Evolving the role of school, educator, and student
Historically, the school was almost exclusively the space for education. Today, given unprecedented spatial and temporal flexibilities, the school is one of multiple spaces and not necessarily, the most relevant of them. Likewise, the teacher, who was at the center, observes centrality moving toward the student – who chooses when, how and with whom to study.
It is important to highlight that this does not in any way diminish the role of the educator. On the contrary, the teacher now teams up with the student to construct learning environments – hybrid, physical, and virtual. Likewise, the student will be required to know how to collaborate as part of a team to solve challenging problems.
Entering tomorrow
We are entering a world of artificial intelligence, machines that learn, and modeling and simulation laboratories.The correct collection of student data, through the use of intelligent platforms, will allow the application of learning analytics, proposing and enabling individualized educational paths.
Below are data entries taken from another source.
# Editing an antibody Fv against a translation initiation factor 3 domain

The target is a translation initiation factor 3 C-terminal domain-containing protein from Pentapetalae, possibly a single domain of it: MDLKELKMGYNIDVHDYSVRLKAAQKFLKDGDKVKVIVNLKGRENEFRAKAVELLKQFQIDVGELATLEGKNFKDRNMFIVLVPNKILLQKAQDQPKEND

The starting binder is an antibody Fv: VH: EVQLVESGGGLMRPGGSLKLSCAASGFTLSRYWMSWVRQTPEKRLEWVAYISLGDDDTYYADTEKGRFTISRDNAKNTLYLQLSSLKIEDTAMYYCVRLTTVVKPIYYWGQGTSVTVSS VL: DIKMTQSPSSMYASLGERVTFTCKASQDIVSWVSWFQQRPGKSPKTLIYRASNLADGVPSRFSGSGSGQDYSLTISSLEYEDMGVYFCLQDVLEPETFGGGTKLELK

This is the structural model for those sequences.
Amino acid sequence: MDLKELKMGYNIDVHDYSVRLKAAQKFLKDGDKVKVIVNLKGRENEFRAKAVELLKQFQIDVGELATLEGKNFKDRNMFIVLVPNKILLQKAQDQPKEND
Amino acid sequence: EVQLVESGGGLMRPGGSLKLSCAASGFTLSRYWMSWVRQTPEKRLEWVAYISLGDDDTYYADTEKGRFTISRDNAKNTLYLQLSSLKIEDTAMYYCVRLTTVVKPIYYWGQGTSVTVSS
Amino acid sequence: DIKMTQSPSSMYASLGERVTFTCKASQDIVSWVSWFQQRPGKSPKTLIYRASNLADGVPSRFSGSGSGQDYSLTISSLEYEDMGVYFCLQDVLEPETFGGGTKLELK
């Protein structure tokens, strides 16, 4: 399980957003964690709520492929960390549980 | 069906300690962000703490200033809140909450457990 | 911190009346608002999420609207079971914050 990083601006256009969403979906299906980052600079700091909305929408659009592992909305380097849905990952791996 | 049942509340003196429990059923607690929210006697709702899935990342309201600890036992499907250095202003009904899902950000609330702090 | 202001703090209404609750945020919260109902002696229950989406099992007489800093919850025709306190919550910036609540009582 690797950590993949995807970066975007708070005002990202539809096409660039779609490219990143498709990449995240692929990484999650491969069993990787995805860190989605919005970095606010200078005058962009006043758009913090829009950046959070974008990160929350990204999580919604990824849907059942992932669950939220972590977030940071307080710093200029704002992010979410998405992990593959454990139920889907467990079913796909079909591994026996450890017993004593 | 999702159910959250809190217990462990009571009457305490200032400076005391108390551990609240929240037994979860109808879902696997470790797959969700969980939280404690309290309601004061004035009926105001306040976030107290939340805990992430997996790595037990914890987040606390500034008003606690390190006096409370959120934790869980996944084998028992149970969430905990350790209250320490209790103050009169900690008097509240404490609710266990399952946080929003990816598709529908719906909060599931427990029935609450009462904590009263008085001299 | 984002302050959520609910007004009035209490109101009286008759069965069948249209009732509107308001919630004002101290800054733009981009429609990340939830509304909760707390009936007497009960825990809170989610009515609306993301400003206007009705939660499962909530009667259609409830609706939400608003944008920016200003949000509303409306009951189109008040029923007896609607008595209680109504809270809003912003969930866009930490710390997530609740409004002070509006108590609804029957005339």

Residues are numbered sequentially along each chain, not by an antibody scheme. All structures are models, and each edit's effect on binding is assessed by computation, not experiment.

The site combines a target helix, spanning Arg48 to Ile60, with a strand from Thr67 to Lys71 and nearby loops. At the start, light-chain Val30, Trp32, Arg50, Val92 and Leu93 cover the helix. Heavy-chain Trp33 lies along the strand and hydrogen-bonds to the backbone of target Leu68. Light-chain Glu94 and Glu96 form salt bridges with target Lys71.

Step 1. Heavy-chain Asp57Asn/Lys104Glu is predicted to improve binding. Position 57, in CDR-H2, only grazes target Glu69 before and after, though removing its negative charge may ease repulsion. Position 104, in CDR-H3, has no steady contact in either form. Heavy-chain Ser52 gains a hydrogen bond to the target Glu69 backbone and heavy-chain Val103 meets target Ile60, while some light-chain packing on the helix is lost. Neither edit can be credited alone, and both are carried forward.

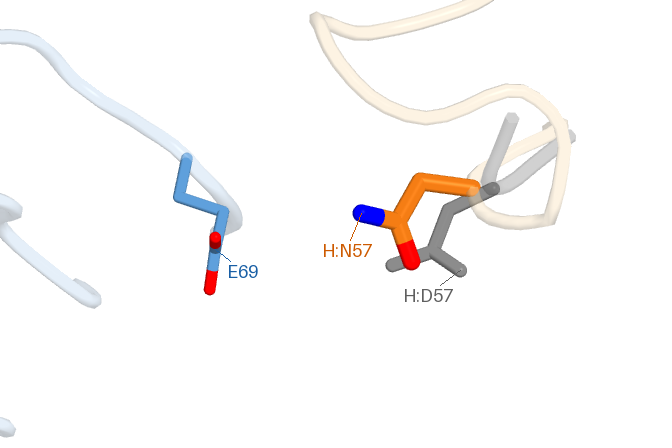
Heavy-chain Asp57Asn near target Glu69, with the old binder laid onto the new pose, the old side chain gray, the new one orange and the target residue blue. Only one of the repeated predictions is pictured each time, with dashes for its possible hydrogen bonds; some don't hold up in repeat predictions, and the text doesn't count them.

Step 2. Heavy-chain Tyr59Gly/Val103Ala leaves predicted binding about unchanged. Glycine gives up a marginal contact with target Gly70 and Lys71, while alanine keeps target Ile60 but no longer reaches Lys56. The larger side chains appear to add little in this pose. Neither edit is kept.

We each have an educational DNA, which we don’t share with anyone else. It is up to the learning environment (and the school, in the broad sense), to be endowed with multiple educational trails, reflecting different modalities, diverse approaches, and unique emphases.
Building a digital future
While we entered the 21st century with an emphasis on traditional companies like oil, banking, automobiles, and retail, today, in 2020, the future is digital. This change will be even more pronounced in the post-pandemic world.
We are currently subject to a kind of catalytic effect, a fantastic acceleration, represented symbolically by the digital vortex, with profound consequences in all sectors and in ourselves.
Thus, I believe that there will be no return to normality. Because there will be no “normal” to return to. We will be economically, socially and educationally different.
We are building the future right now. We are learning from yesterday and taking bold steps today. And while the details of tomorrow are unclear, this digital future can be a good and promising thing. It is enormously complex, but it is the future we need to build to capitalize on the momentum of today’s vortex.